Repeat the data that follows exactly, starting at the line with "2. Changing N" and ending at the line with "L to I at position 31, near", and leave out every picture.
• • • • • • •
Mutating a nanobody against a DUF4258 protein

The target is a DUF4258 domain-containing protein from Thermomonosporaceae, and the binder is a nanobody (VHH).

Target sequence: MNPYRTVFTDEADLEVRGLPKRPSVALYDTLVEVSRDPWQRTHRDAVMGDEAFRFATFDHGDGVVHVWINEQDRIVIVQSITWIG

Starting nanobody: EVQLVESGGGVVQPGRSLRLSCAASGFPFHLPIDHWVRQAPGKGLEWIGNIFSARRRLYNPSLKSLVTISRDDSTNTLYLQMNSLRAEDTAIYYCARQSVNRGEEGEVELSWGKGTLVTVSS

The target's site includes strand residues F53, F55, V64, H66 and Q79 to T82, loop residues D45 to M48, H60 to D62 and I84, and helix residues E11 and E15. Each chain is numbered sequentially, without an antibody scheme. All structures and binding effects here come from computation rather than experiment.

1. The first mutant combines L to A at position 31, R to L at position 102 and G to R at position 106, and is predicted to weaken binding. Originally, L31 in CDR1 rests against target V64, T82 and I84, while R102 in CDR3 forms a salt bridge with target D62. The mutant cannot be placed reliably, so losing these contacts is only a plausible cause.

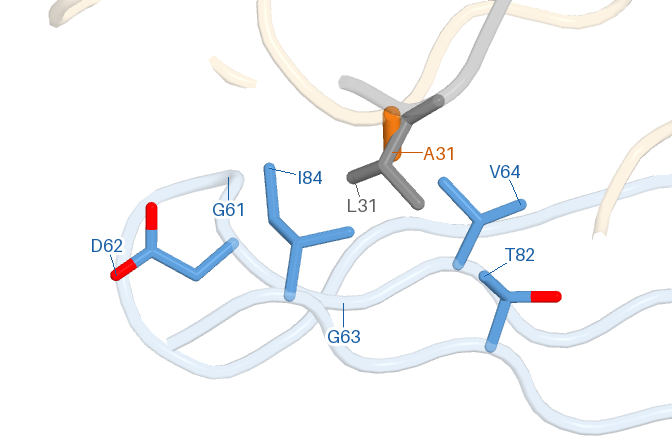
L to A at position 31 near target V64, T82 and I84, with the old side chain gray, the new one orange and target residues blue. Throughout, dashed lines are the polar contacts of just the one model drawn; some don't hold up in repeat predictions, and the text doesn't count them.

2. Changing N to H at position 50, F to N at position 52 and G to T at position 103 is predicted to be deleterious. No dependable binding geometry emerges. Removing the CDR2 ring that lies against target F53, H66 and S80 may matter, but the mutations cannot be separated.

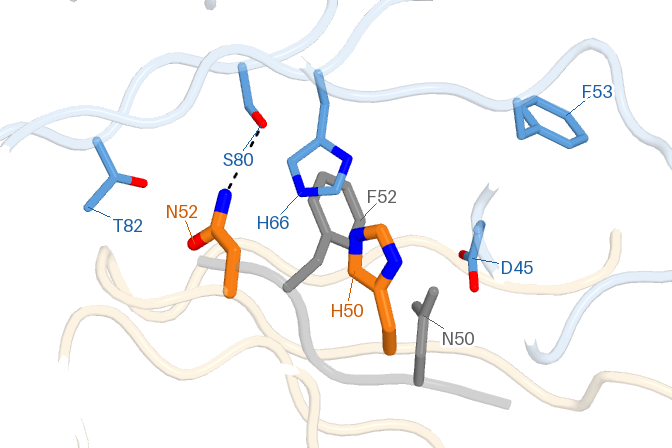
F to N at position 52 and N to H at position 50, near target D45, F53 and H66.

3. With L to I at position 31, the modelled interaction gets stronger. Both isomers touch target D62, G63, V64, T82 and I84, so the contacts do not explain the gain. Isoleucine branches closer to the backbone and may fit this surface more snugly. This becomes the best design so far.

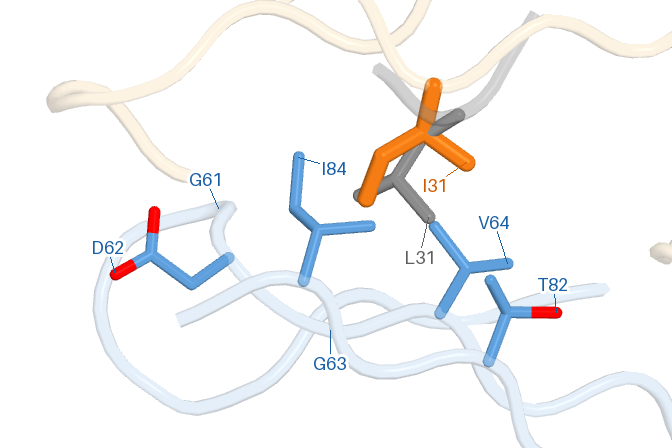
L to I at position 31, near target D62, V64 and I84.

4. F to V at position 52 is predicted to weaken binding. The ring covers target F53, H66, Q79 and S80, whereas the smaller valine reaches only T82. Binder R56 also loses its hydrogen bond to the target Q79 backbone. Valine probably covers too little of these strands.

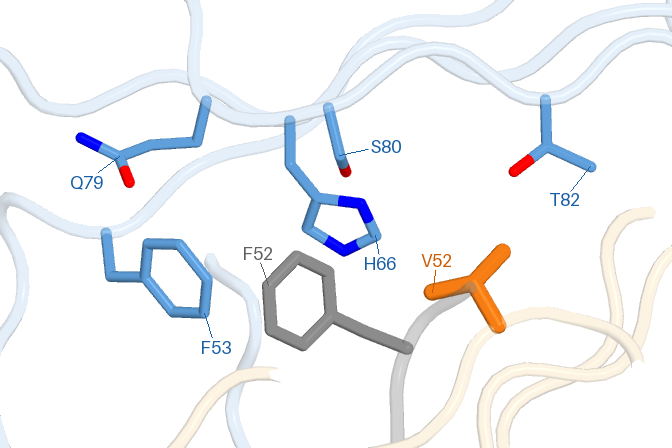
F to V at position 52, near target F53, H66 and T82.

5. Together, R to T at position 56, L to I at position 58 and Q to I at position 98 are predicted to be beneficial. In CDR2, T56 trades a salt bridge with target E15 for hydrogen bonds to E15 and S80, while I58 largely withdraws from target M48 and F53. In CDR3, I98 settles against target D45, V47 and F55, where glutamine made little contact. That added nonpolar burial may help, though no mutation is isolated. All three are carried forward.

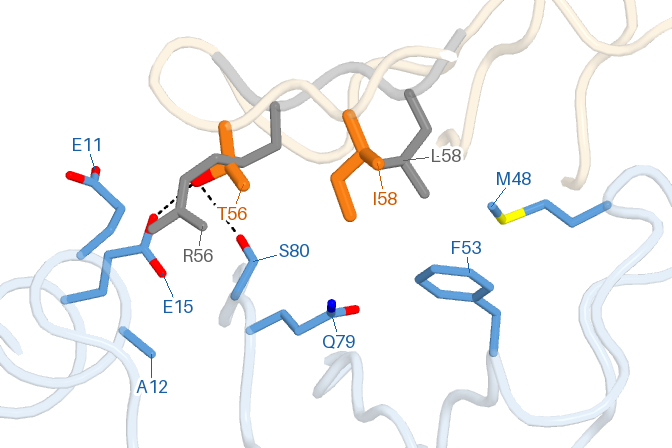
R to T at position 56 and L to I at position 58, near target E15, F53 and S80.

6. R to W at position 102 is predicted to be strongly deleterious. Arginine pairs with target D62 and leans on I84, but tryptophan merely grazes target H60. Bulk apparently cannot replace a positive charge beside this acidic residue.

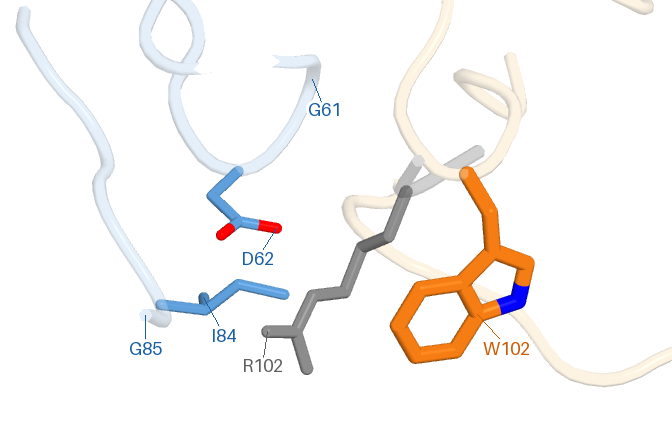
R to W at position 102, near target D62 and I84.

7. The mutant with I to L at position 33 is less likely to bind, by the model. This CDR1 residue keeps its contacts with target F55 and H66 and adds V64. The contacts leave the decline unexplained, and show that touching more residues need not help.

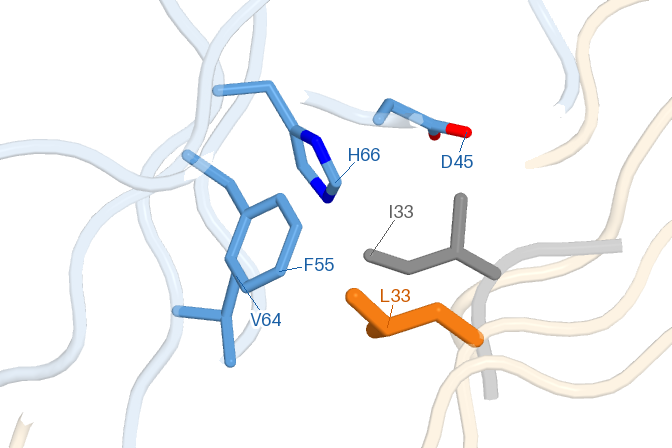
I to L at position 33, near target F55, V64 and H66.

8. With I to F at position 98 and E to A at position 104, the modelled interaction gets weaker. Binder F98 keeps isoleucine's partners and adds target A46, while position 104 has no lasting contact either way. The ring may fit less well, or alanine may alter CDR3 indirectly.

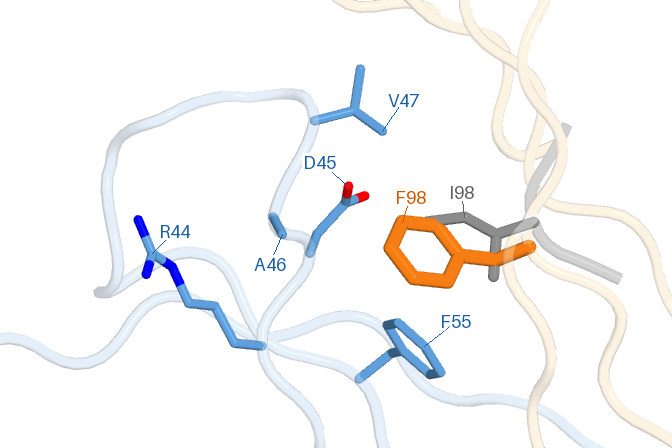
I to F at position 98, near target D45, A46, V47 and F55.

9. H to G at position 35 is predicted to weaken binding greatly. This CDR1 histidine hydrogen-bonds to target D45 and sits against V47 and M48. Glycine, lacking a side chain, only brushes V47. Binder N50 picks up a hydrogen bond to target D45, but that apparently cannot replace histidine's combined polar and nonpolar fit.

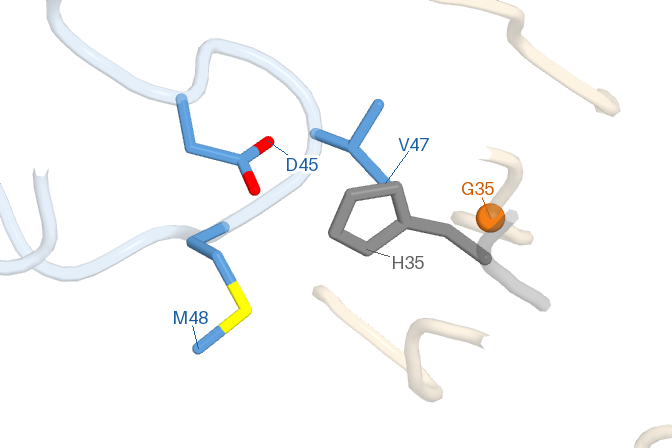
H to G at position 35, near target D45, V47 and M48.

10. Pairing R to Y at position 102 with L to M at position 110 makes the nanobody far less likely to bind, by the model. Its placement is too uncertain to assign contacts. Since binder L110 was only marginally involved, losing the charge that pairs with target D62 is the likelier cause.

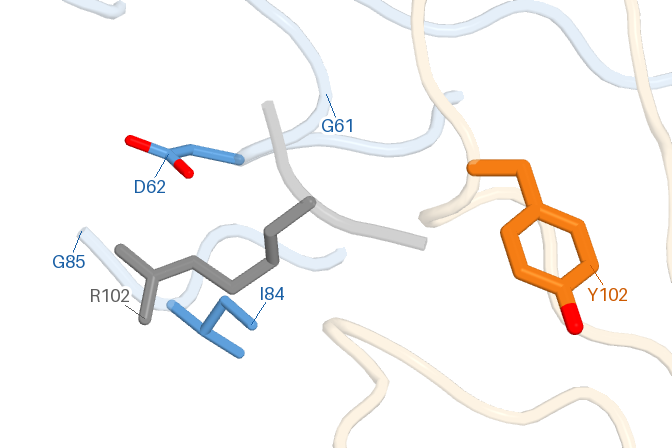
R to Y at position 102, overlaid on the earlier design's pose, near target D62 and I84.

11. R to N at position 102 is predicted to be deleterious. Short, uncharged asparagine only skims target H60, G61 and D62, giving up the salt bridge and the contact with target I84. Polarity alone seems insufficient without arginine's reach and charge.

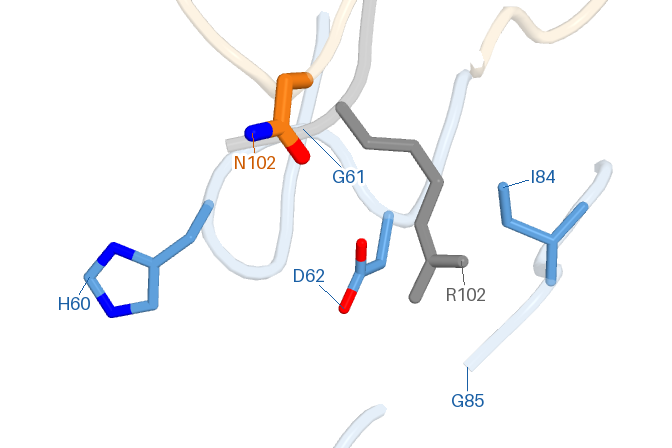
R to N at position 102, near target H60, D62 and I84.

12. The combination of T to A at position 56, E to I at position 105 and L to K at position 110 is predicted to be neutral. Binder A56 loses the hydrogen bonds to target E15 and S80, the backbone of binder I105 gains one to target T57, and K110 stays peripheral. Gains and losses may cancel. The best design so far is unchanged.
• • • • • • •
ANSWER TO THIS TASK:
2. Changing N to H at position 50, F to N at position 52 and G to T at position 103 is predicted to be deleterious. No dependable binding geometry emerges. Removing the CDR2 ring that lies against target F53, H66 and S80 may matter, but the mutations cannot be separated.

F to N at position 52 and N to H at position 50, near target D45, F53 and H66.

3. With L to I at position 31, the modelled interaction gets stronger. Both isomers touch target D62, G63, V64, T82 and I84, so the contacts do not explain the gain. Isoleucine branches closer to the backbone and may fit this surface more snugly. This becomes the best design so far.

L to I at position 31, near target D62, V64 and I84.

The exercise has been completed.